Problem to solve :: Find every line in the records below that holds the word "parent" and copy it.

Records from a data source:

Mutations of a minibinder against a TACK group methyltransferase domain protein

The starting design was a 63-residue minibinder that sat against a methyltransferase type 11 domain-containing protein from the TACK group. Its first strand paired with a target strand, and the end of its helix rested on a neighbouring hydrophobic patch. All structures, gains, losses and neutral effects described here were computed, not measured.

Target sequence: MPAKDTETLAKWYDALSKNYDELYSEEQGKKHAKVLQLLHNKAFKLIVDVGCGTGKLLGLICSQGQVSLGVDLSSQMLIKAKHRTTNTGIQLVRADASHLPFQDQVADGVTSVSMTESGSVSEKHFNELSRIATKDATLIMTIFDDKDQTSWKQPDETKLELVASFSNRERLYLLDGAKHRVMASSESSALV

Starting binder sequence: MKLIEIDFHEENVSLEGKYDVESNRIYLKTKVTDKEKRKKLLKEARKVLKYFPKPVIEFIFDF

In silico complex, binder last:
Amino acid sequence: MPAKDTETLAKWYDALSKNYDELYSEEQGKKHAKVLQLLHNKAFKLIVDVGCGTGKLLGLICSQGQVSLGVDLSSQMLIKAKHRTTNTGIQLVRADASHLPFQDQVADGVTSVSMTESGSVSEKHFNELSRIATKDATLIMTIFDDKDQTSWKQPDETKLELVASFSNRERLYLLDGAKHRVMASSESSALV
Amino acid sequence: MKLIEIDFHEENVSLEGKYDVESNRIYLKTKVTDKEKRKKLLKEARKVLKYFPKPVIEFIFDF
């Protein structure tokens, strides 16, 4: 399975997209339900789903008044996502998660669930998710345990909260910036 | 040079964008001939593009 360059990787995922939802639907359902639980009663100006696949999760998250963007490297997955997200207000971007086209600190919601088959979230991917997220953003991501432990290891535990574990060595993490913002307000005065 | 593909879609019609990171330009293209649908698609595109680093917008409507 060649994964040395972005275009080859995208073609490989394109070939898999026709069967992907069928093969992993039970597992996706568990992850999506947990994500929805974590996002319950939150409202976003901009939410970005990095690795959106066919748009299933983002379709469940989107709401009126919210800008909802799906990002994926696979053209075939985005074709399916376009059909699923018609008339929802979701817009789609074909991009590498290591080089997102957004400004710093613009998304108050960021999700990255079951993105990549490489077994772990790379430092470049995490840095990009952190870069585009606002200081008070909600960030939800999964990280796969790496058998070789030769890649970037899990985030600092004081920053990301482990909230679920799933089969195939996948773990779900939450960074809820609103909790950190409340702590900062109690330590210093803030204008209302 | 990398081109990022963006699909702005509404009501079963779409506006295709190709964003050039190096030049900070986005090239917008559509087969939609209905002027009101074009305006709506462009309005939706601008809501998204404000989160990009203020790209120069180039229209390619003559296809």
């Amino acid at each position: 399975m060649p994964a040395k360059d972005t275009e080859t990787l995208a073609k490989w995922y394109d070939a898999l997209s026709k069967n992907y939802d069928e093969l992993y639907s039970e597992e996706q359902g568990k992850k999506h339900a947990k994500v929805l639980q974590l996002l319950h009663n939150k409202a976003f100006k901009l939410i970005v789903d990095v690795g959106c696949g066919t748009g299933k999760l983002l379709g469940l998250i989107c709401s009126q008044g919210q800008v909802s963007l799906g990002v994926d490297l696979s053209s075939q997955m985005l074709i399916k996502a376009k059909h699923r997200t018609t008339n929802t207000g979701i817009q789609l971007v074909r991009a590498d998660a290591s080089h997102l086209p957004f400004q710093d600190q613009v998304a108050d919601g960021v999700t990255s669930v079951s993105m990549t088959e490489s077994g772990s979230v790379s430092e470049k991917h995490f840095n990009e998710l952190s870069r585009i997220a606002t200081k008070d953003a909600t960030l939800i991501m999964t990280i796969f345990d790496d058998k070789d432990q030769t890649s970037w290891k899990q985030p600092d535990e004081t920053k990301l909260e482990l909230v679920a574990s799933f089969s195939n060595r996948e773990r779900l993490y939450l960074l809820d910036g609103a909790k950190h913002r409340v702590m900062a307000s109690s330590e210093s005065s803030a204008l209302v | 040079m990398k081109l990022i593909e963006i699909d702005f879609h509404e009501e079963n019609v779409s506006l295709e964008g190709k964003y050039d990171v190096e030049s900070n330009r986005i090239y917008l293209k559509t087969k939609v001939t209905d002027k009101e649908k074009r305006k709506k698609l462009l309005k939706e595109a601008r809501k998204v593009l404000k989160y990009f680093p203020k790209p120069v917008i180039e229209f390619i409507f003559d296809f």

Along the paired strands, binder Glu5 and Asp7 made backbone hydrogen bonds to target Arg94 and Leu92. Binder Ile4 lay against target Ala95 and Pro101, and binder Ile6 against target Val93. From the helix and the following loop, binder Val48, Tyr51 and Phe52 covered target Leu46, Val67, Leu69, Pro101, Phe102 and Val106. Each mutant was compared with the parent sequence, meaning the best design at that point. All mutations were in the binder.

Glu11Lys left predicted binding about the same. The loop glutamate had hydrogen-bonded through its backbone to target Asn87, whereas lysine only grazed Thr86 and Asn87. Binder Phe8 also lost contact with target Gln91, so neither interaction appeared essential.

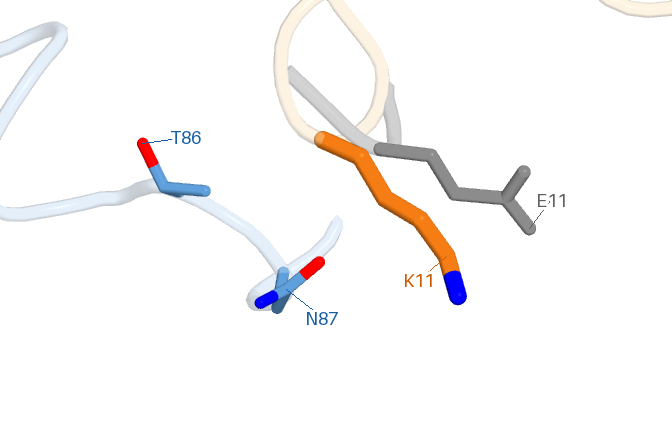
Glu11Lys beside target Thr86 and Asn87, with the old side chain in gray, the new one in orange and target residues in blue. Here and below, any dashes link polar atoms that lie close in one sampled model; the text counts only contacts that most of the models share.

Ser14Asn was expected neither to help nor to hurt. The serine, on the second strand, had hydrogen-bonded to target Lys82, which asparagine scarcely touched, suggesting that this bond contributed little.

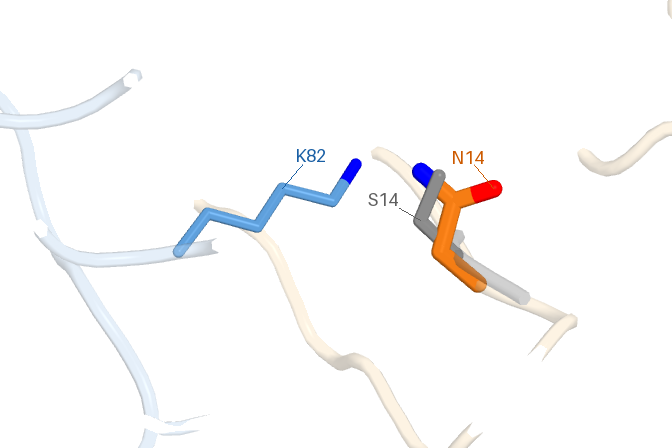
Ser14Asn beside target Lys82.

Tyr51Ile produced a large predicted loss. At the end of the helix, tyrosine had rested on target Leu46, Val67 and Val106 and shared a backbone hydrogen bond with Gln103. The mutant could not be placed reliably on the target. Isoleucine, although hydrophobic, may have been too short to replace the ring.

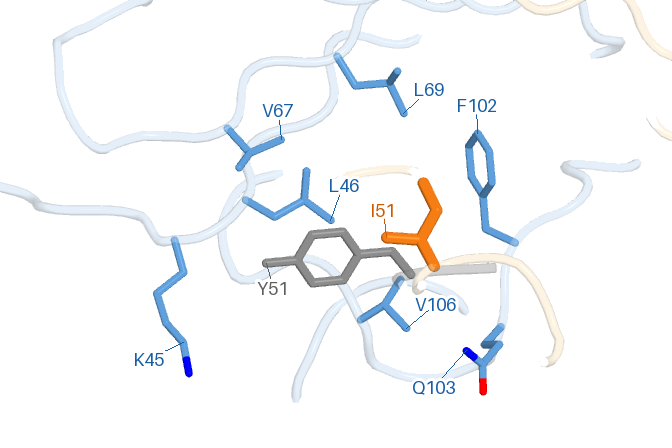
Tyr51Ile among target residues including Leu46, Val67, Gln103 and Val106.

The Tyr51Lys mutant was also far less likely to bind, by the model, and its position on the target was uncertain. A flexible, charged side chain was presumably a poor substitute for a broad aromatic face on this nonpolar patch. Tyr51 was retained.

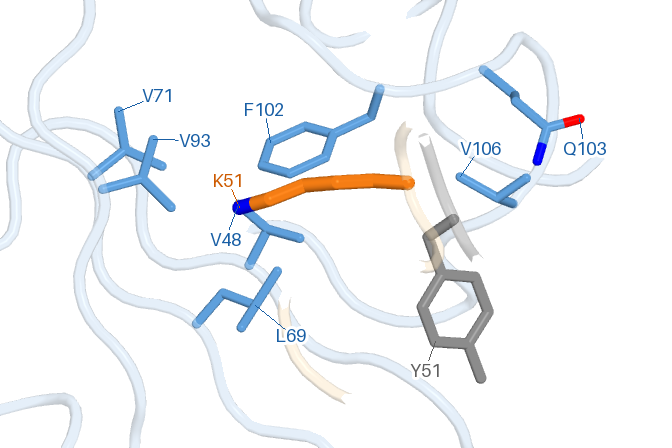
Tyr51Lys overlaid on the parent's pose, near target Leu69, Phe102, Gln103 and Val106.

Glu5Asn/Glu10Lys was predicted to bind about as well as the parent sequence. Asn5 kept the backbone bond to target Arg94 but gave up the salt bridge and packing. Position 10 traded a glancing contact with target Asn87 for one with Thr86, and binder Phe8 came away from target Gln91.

Answer space ::
Along the paired strands, binder Glu5 and Asp7 made backbone hydrogen bonds to target Arg94 and Leu92. Binder Ile4 lay against target Ala95 and Pro101, and binder Ile6 against target Val93. From the helix and the following loop, binder Val48, Tyr51 and Phe52 covered target Leu46, Val67, Leu69, Pro101, Phe102 and Val106. Each mutant was compared with the parent sequence, meaning the best design at that point. All mutations were in the binder.
Tyr51Lys overlaid on the parent's pose, near target Leu69, Phe102, Gln103 and Val106.
Glu5Asn/Glu10Lys was predicted to bind about as well as the parent sequence. Asn5 kept the backbone bond to target Arg94 but gave up the salt bridge and packing. Position 10 traded a glancing contact with target Asn87 for one with Thr86, and binder Phe8 came away from target Gln91.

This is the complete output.